╭─ DATA TO USE

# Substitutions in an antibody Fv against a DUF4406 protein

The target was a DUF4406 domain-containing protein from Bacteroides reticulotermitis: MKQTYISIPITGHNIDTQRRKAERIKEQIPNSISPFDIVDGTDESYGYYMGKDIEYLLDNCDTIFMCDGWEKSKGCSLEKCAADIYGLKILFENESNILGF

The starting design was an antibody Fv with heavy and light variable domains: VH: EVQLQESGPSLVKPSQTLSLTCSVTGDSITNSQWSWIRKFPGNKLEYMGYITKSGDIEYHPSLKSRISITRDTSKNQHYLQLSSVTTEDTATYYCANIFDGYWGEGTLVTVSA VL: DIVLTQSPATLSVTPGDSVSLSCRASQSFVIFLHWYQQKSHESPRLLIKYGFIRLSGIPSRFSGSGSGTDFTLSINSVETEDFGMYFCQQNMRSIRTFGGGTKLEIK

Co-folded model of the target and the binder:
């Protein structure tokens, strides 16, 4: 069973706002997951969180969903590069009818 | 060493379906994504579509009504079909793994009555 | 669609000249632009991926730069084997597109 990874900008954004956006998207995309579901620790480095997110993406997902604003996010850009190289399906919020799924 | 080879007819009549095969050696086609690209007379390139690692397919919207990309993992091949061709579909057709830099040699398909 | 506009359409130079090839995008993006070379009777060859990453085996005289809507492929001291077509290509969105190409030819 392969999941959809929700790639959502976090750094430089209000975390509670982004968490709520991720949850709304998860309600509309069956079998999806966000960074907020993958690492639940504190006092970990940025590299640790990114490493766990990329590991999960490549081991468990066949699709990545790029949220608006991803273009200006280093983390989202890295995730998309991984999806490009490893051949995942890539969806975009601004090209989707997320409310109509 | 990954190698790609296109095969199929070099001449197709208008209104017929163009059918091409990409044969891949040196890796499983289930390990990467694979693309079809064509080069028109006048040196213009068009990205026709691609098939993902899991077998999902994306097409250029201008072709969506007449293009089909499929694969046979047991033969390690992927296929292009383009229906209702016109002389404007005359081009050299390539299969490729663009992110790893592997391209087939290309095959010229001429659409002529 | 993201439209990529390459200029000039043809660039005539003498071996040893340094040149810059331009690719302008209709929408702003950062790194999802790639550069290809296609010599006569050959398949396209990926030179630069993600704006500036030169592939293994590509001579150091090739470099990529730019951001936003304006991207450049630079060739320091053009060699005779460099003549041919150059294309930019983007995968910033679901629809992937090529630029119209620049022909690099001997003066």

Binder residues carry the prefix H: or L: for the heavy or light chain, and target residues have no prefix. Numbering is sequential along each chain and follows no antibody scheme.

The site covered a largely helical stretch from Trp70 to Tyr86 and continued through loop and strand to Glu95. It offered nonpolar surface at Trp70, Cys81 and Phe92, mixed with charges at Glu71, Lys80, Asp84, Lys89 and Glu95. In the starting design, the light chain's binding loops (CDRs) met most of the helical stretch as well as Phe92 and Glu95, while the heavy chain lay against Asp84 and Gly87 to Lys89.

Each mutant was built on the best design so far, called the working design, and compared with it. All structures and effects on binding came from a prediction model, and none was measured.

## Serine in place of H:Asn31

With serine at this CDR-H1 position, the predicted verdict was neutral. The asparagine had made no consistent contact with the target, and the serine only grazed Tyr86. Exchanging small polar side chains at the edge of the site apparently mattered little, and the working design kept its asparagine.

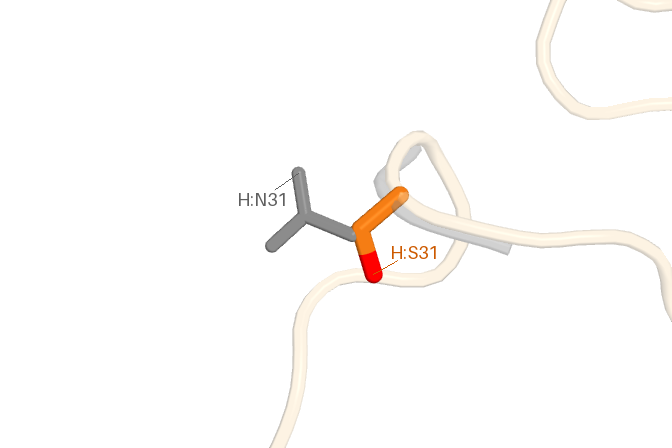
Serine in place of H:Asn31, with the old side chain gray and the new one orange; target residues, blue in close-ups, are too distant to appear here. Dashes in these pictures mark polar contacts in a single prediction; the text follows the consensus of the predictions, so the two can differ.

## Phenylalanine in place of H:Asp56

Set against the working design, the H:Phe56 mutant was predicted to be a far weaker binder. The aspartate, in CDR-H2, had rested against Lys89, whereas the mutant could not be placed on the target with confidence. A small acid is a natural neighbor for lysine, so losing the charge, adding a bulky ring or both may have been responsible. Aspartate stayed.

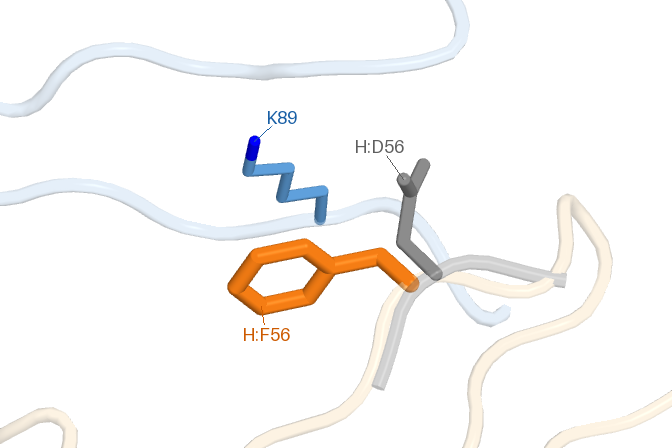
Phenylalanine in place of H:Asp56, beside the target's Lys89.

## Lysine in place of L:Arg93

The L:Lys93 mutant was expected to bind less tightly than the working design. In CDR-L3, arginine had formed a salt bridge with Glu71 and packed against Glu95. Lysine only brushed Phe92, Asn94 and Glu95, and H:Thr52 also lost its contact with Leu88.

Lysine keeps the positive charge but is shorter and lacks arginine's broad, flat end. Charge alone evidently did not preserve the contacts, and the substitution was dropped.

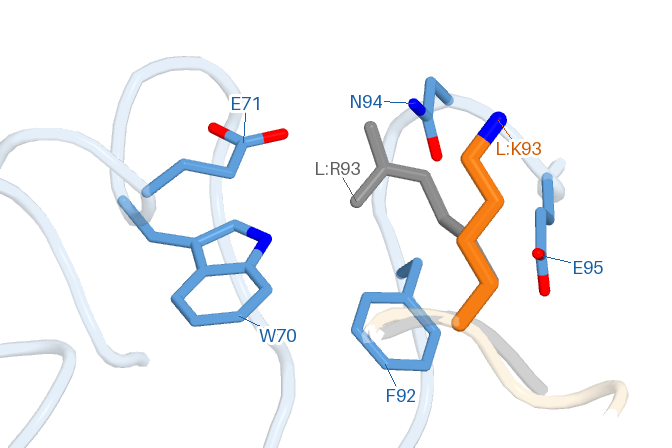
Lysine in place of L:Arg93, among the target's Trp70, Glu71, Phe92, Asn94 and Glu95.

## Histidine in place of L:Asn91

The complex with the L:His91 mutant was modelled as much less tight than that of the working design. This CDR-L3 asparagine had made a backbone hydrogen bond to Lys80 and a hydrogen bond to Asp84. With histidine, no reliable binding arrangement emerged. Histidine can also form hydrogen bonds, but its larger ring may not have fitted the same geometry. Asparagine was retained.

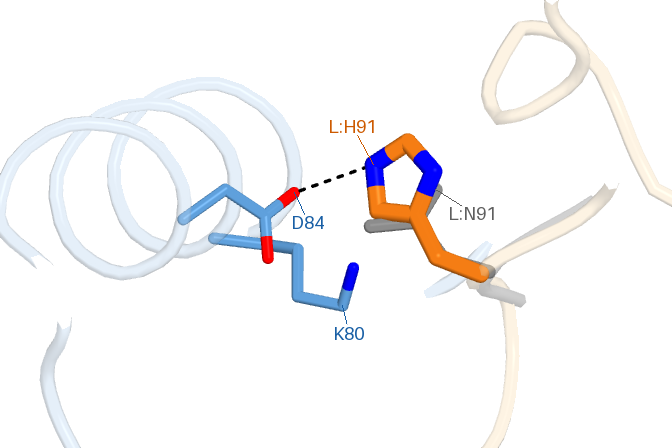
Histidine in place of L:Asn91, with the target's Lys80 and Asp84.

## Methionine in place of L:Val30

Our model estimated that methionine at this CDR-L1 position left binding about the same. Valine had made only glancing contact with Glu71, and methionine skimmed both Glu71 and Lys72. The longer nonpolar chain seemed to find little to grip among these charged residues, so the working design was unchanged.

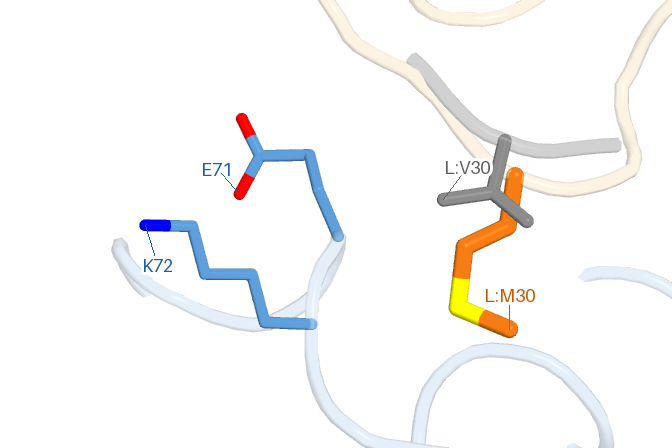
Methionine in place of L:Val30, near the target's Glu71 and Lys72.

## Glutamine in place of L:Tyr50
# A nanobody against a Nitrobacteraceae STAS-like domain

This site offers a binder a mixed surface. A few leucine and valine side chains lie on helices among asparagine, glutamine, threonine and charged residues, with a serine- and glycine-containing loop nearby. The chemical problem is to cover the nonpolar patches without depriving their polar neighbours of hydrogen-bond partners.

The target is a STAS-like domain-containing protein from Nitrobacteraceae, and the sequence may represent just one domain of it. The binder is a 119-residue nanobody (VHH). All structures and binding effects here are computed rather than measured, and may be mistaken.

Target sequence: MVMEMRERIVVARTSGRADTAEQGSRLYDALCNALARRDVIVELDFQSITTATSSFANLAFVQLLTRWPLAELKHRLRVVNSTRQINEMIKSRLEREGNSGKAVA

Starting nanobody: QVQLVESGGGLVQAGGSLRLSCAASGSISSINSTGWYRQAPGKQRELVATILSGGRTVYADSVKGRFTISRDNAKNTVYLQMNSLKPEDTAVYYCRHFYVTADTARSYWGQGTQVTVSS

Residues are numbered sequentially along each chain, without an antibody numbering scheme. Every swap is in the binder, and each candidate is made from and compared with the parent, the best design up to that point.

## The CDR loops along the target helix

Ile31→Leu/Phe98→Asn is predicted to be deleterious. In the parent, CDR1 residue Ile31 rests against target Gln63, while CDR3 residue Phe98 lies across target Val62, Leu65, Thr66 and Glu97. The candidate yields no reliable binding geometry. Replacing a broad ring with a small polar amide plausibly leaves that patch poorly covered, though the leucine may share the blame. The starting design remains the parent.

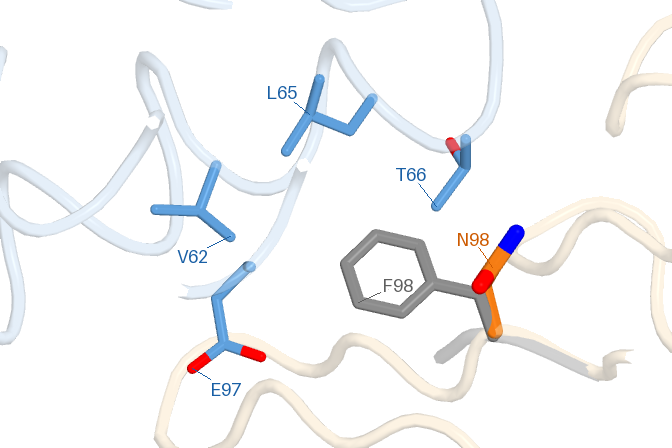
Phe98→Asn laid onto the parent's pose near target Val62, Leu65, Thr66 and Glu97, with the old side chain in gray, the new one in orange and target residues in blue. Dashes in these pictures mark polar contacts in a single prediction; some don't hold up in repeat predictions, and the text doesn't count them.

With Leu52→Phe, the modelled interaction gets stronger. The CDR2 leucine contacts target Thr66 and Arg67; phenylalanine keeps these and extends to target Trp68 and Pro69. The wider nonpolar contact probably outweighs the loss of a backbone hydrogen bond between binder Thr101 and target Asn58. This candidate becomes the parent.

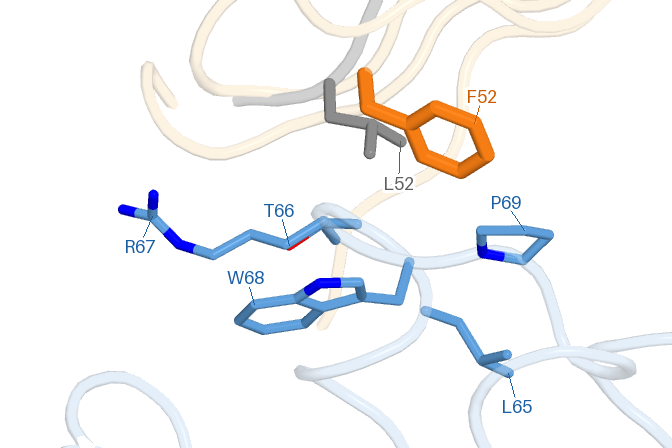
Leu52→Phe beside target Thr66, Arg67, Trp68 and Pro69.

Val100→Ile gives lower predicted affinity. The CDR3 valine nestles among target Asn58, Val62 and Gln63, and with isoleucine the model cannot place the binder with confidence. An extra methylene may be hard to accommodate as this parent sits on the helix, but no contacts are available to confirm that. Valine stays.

╰─

▶ _TASK STATEMENT_: Starting from the first line of the records above, retype each line exactly up to and including the one that contains "Co-folded model of", and nothing more.

▶ _ANSWER AREA_:
# Substitutions in an antibody Fv against a DUF4406 protein

The target was a DUF4406 domain-containing protein from Bacteroides reticulotermitis: MKQTYISIPITGHNIDTQRRKAERIKEQIPNSISPFDIVDGTDESYGYYMGKDIEYLLDNCDTIFMCDGWEKSKGCSLEKCAADIYGLKILFENESNILGF

The starting design was an antibody Fv with heavy and light variable domains: VH: EVQLQESGPSLVKPSQTLSLTCSVTGDSITNSQWSWIRKFPGNKLEYMGYITKSGDIEYHPSLKSRISITRDTSKNQHYLQLSSVTTEDTATYYCANIFDGYWGEGTLVTVSA VL: DIVLTQSPATLSVTPGDSVSLSCRASQSFVIFLHWYQQKSHESPRLLIKYGFIRLSGIPSRFSGSGSGTDFTLSINSVETEDFGMYFCQQNMRSIRTFGGGTKLEIK

Co-folded model of the target and the binder:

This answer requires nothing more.